16 августа 1910 года (понедельник)
Теперь уже не знаю, чего мы ждем больше – моего окончательного выздоровления или пока отец свои дела кончит. Я в нетерпении. Не так чтобы очень хочу назад, в Петербург, но неопределенность нашего с Анной положения меня тяготит. Всё, что было до болезни – как будто не со мной. Анна теперь чужая и близкая одновременно. Она рассказывала мне мои бредни. Ну что ж, она похожа на московского Алешу и они слились в моем воспаленном мозгу воедино, это неудивительно и вполне объяснимо. Странно другое: в бреду о Демианове ни слова. И по выздоровлении нет его во мне, как будто, какая-то часть меня отпала. Впрочем, Петербург покажет, что стало с его местом в моем сердце.

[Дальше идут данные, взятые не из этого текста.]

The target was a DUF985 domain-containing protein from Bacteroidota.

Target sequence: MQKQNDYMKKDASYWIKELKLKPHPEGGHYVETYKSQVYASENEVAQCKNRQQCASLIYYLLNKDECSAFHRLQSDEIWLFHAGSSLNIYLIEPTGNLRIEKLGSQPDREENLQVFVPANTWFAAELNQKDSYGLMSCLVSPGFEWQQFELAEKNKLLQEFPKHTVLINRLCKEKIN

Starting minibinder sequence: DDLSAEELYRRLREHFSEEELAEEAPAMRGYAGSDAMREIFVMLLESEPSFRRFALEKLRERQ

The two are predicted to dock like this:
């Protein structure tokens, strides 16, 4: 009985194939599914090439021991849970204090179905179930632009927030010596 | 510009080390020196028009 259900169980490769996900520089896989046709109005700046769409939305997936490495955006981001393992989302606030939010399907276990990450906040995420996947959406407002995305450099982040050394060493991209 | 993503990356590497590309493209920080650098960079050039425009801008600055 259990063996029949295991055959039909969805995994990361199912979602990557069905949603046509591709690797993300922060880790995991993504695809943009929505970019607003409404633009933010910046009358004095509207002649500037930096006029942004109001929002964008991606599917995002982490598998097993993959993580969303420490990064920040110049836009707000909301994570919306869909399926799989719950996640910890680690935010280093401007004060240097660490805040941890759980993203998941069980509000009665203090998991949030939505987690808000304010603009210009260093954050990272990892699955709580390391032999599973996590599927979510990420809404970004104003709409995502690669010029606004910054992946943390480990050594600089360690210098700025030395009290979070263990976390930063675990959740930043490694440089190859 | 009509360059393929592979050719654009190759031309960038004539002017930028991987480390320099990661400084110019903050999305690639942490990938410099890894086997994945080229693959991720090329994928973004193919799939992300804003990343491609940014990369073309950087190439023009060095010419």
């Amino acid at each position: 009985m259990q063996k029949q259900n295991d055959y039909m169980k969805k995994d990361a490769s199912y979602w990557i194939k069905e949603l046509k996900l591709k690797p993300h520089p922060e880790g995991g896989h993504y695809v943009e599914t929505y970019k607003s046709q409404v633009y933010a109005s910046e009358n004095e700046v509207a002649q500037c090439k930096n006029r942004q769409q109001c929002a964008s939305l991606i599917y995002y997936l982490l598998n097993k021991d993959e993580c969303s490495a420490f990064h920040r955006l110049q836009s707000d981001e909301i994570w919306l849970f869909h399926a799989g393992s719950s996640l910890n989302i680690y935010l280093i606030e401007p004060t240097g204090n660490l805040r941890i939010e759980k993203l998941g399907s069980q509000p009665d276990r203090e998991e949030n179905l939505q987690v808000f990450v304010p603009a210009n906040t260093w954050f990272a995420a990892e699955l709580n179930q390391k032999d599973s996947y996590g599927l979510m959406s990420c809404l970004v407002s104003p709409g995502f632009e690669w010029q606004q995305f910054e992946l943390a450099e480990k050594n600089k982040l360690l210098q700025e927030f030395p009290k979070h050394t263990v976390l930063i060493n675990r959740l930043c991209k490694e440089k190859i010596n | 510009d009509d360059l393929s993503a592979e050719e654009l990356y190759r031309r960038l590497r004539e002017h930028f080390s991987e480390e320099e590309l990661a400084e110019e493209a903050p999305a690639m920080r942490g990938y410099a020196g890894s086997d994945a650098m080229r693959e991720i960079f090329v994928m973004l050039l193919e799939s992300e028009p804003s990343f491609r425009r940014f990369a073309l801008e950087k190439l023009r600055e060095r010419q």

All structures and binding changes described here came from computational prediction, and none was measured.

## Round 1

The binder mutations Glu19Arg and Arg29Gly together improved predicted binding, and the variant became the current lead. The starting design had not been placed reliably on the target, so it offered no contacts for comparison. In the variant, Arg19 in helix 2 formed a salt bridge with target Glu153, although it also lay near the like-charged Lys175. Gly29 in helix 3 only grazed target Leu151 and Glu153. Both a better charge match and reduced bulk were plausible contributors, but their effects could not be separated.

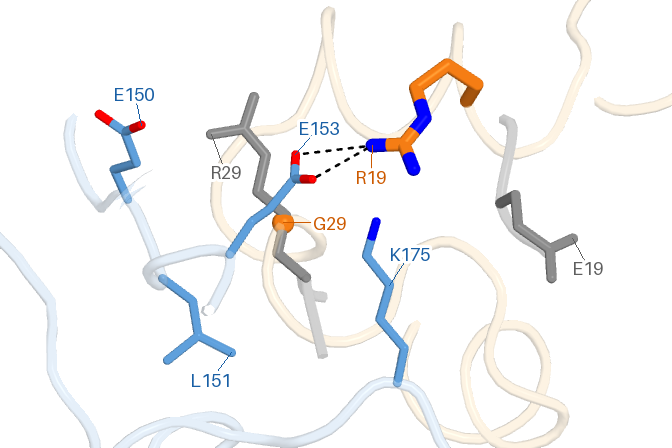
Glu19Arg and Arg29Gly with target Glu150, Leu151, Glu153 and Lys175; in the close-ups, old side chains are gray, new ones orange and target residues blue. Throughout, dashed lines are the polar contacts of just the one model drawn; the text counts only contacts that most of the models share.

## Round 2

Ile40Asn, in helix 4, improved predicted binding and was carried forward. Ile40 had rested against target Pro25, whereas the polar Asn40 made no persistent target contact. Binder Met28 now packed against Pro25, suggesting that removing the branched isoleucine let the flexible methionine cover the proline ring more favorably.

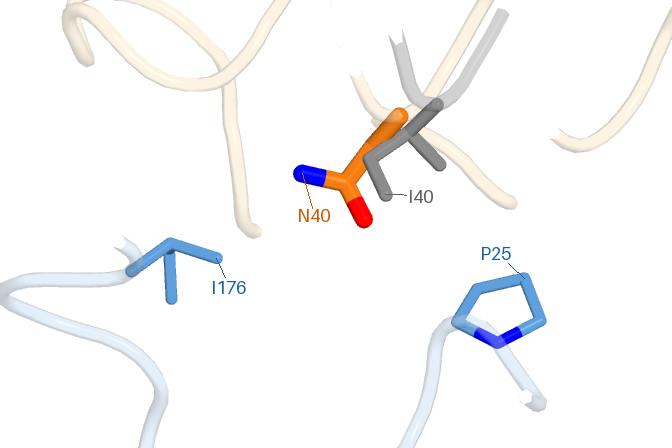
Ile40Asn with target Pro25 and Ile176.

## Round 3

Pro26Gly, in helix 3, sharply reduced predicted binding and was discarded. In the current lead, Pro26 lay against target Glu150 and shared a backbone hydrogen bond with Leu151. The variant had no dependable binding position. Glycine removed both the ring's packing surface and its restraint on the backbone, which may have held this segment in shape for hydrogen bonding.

17 августа 1910 года (вторник)
Выехали наконец-то! Я еще слаб и всё вокруг немного как в тумане, но могу ходить и говорить, и шутить даже. Для Пэр-Сури моя болезнь удачей обернулась – он какое-то выгодное для себя дело провернул. Так что все довольны. Мы с Анной, притихшие и ослабшие оба, ничего почти не ели и все время держались за руки. Она сестра моя, друг мой, моя наперсница, я ничего с ней не боюсь. С чистым сердцем обвенчаюсь по приезде. И пусть там будет Д., у него нет теперь власти надо мной.
18 августа 1910 года (среда)
Едем. То есть больше стоим, чем едем. А еще больше ворчим на то, что не едем, а стоим. Истомились порядочно. И жарко и душно. Я уж не думаю о том, что там дома будет и как, лишь бы поскорей уже добраться.

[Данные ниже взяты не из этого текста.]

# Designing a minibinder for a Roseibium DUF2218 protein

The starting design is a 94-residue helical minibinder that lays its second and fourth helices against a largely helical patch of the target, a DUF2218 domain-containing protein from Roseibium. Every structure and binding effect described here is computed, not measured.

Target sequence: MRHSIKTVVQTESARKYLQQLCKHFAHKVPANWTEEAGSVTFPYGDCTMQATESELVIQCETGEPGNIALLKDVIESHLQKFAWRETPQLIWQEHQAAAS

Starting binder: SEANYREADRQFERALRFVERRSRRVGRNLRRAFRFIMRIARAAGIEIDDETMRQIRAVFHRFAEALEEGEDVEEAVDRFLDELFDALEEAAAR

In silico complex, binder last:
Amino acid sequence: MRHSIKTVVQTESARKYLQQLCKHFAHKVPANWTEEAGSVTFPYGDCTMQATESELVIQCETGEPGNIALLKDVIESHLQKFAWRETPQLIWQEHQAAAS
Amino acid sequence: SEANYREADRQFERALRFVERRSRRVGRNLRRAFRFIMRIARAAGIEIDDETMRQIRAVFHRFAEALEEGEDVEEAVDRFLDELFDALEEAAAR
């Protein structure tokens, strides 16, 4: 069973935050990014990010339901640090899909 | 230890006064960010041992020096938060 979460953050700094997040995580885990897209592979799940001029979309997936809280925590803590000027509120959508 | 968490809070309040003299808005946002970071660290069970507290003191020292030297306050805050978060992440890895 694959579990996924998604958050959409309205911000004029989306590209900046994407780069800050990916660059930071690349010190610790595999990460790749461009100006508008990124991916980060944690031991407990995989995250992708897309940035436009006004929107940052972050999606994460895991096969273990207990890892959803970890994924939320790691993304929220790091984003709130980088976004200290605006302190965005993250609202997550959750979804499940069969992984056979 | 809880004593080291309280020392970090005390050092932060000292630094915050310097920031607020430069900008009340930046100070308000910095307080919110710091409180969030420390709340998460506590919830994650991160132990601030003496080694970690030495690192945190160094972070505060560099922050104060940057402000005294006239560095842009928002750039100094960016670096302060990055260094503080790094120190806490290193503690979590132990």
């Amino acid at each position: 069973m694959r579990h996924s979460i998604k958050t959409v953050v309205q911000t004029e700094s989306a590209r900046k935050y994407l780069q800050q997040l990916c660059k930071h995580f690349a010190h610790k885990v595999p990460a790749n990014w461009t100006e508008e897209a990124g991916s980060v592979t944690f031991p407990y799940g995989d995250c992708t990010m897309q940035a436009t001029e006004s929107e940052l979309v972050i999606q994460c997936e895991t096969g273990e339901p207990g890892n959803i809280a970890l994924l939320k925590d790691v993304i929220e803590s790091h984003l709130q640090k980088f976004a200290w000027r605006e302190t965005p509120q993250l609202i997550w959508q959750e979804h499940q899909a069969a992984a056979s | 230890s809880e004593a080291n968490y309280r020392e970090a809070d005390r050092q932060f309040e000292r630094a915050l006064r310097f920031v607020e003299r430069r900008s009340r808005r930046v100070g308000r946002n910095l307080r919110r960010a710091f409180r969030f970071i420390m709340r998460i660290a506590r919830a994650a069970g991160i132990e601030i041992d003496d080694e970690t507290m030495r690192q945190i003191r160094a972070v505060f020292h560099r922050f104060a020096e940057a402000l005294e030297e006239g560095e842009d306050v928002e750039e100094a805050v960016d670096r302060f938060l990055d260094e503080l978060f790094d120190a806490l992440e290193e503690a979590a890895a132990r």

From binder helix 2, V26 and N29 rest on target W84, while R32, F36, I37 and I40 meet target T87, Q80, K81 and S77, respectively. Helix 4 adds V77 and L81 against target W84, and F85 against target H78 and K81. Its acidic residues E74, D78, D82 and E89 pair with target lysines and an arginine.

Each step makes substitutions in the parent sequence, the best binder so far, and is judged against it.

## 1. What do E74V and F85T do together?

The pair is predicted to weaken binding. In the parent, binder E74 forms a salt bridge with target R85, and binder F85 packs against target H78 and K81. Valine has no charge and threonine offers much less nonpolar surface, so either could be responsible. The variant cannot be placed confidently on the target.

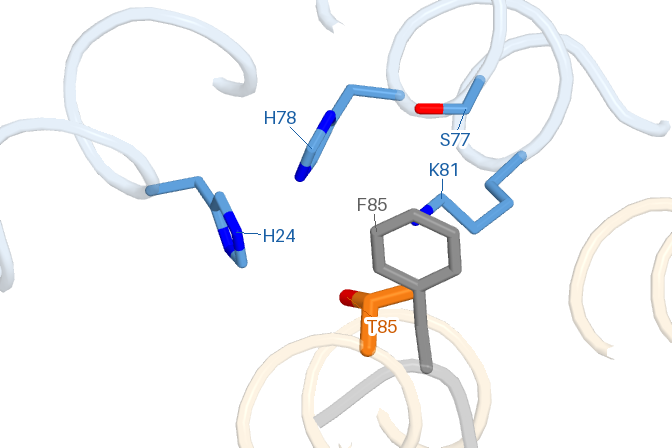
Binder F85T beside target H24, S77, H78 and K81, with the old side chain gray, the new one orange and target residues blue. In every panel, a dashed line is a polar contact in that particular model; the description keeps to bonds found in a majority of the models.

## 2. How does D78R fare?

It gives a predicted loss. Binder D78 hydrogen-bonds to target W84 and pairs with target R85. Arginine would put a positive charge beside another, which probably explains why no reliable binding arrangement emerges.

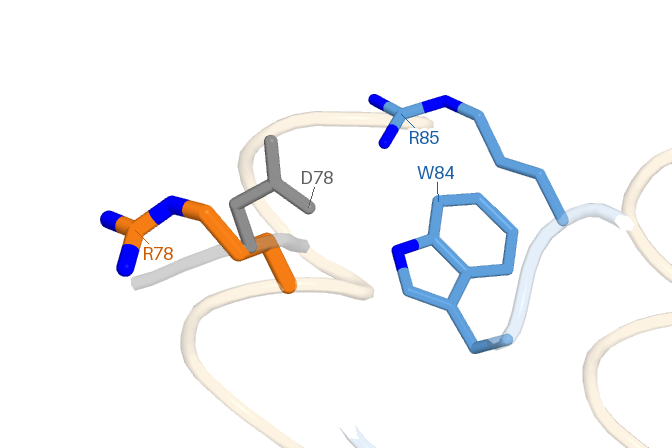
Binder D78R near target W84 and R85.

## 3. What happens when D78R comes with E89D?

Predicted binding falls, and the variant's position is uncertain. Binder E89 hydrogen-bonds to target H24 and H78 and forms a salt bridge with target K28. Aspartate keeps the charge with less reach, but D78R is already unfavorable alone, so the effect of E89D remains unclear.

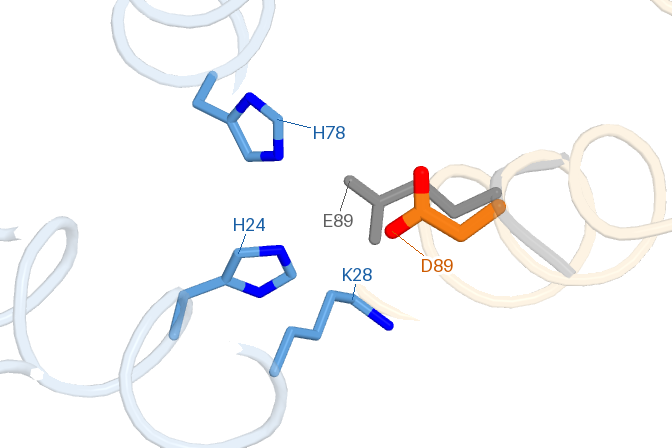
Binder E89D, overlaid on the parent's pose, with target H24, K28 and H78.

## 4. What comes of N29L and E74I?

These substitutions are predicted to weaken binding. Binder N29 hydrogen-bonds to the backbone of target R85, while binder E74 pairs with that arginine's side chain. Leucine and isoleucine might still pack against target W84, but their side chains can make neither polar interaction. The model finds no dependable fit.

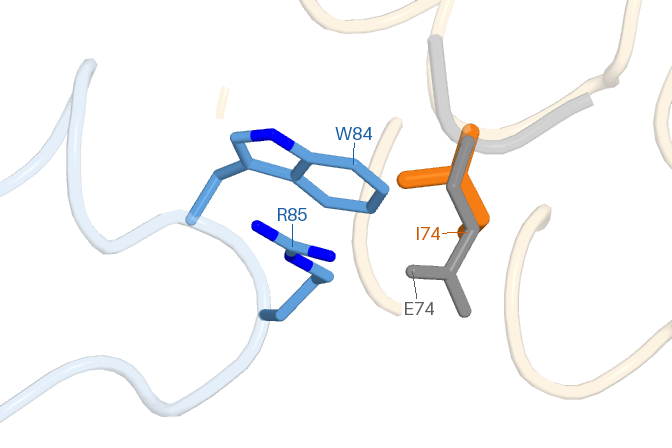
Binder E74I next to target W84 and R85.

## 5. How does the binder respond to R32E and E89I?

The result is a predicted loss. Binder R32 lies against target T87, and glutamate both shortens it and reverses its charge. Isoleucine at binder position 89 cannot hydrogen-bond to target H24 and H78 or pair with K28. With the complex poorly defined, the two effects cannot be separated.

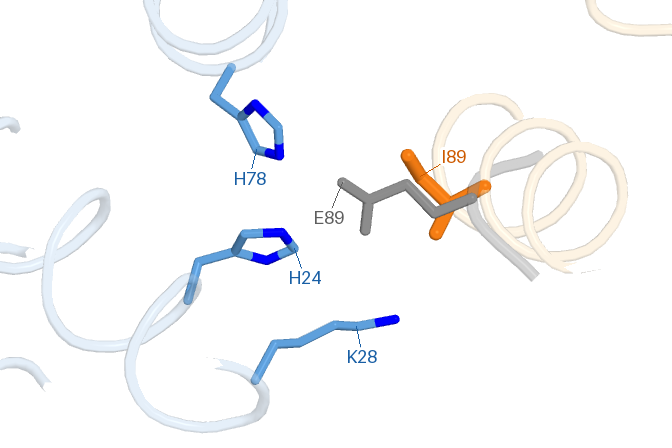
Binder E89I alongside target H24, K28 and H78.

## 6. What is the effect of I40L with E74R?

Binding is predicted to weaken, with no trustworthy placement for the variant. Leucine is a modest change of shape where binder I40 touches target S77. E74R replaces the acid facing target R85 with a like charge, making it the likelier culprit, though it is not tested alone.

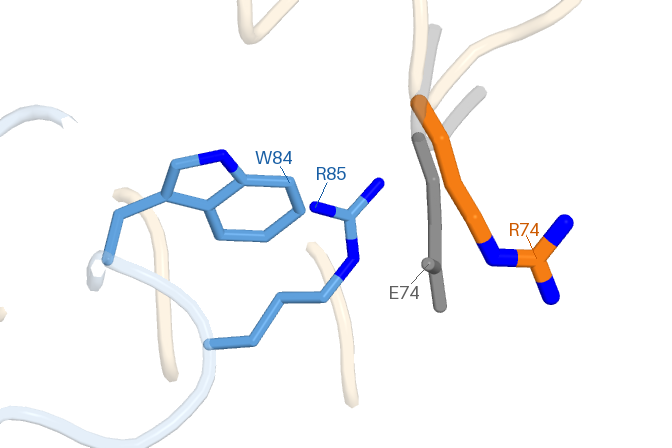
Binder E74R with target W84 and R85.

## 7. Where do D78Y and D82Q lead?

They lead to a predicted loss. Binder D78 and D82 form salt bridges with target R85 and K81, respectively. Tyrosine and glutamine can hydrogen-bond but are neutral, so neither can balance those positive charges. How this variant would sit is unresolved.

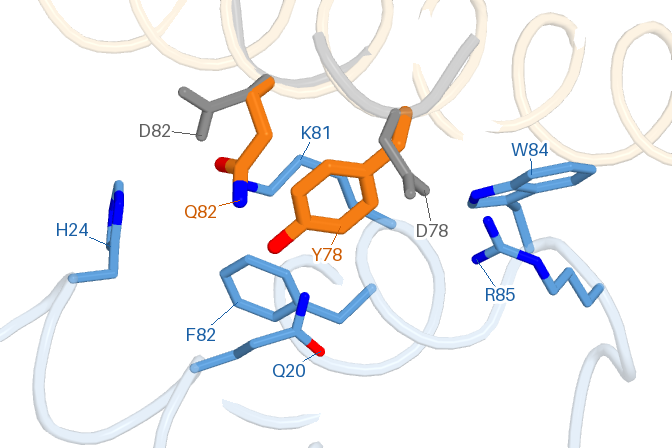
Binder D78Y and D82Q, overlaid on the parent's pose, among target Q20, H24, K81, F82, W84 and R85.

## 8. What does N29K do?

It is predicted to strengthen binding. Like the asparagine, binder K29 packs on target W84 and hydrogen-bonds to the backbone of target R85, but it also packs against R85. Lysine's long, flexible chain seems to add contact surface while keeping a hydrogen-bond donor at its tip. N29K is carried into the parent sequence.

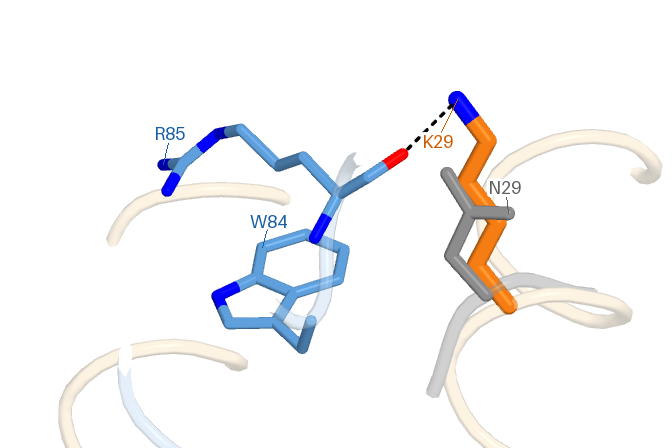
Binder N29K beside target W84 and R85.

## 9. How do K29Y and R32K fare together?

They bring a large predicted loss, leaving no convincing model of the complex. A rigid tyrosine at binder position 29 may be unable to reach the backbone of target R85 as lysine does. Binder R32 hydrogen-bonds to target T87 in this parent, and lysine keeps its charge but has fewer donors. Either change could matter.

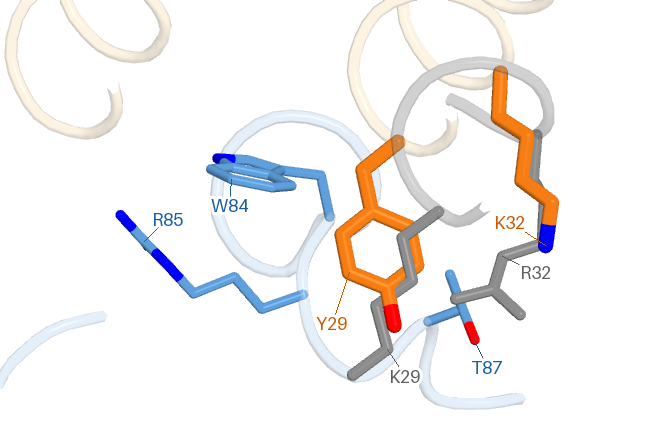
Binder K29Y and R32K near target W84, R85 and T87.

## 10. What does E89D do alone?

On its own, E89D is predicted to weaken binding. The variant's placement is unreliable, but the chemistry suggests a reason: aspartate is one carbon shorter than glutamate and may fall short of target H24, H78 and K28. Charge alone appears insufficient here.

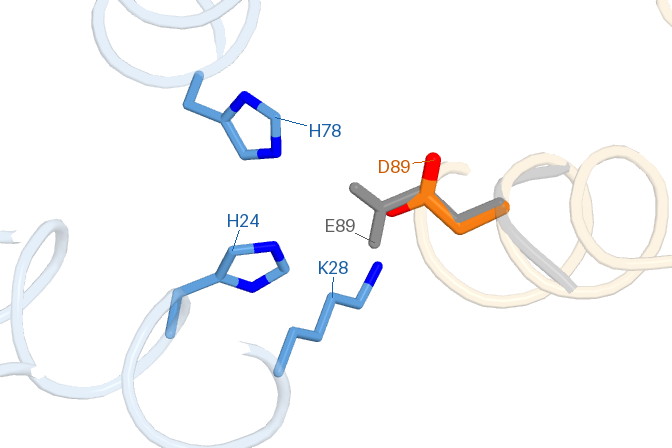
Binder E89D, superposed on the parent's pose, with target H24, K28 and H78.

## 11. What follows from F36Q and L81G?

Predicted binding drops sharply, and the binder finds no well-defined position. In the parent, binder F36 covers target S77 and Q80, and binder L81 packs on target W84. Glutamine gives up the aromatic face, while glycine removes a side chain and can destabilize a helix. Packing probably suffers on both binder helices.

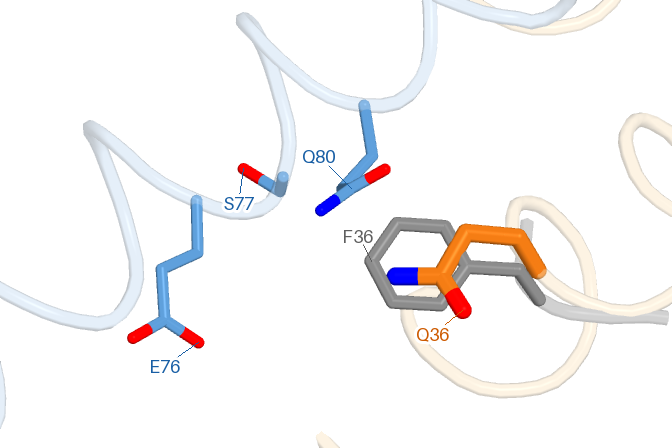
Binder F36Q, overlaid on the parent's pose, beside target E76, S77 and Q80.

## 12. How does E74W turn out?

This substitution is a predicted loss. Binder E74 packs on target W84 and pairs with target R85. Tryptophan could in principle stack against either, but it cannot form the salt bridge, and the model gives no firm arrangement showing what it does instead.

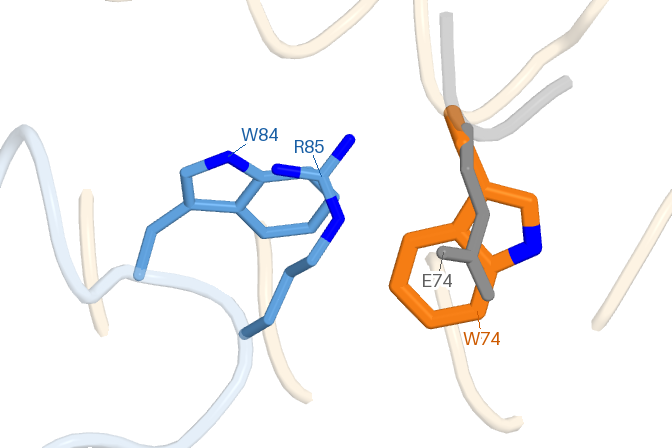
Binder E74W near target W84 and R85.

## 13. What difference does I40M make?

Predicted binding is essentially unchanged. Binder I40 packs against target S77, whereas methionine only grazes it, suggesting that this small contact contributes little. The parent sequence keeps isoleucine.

19 августа 1910 года (четверг)
В Петербурге никого. Как и следовало ожидать в эту пору. В поезде-то я от жары, от безделья обезумев, и не думал вовсе, а когда на вокзале за извозчиком побежал, тут и очнулся: «Куда ж я повезу-то их?!» На нашу квартиру? Не слишком ли для них убого? К тому же (меня аж холодный пот прошиб) не там ли Демианов? Я же сам его приглашал переехать, еще настаивал. К Ольге неудобно. Она Таню с мамой звала, а не меня с моим новым семейством. И заперто у нее, наверное. А если есть кто из прислуги, так пойди, объяснись с ними. На дачу к моим – вообще невозможно. Им там двоим-то тесно. Ну, ничего не остается, как, все же, вести к себе. Больше некуда. Я уже с извозчиком условился, а Пэр-Сури, усевшись, приказал ехать в гостиницу. У меня духу не хватило ему возразить. Да и лучше так.
Как только разместились, я тут же их оставил и помчался к себе, посмотреть, что там и как. Приезжаю и прямо в объятья! Нет, не Михаила. Мама с Таней, получив телеграмму, приехали в город меня поджидать. Тут, разумеется, расспросы и слезы и вздохи. А Демианов не являлся. И на даче они его тоже не видят. Куда ж он делся-то?
В этот день три раза из гостиницы домой ездил. А знакомиться уж на завтра условились.
20 августа 1910 года (пятница)
Утром заехал в гостиницу за отцом, потом поехали с ним в церковь, договариваться. П-С. всё уладил с попом моментально. Я исповедался и причастился. Потом за Анной в гостиницу, потом к нам. Мама с Таней уже заждались, даже вышли на улицу встречать, словно молодоженов. Слезы-поцелуи. Неловкости почти не было ни с чьей стороны. Может быть, Анна немного робела поначалу, но потом ничего – они с Таней хорошо сошлись. Все вместе обедали. Потом разъехались снова хлопотать мы с П-С, Анна с Таней. А бедная мама дома осталась беспокоиться. Здоровье ее всё хуже и духоту она плохо переносит. Но с новыми родственниками держалась превосходно.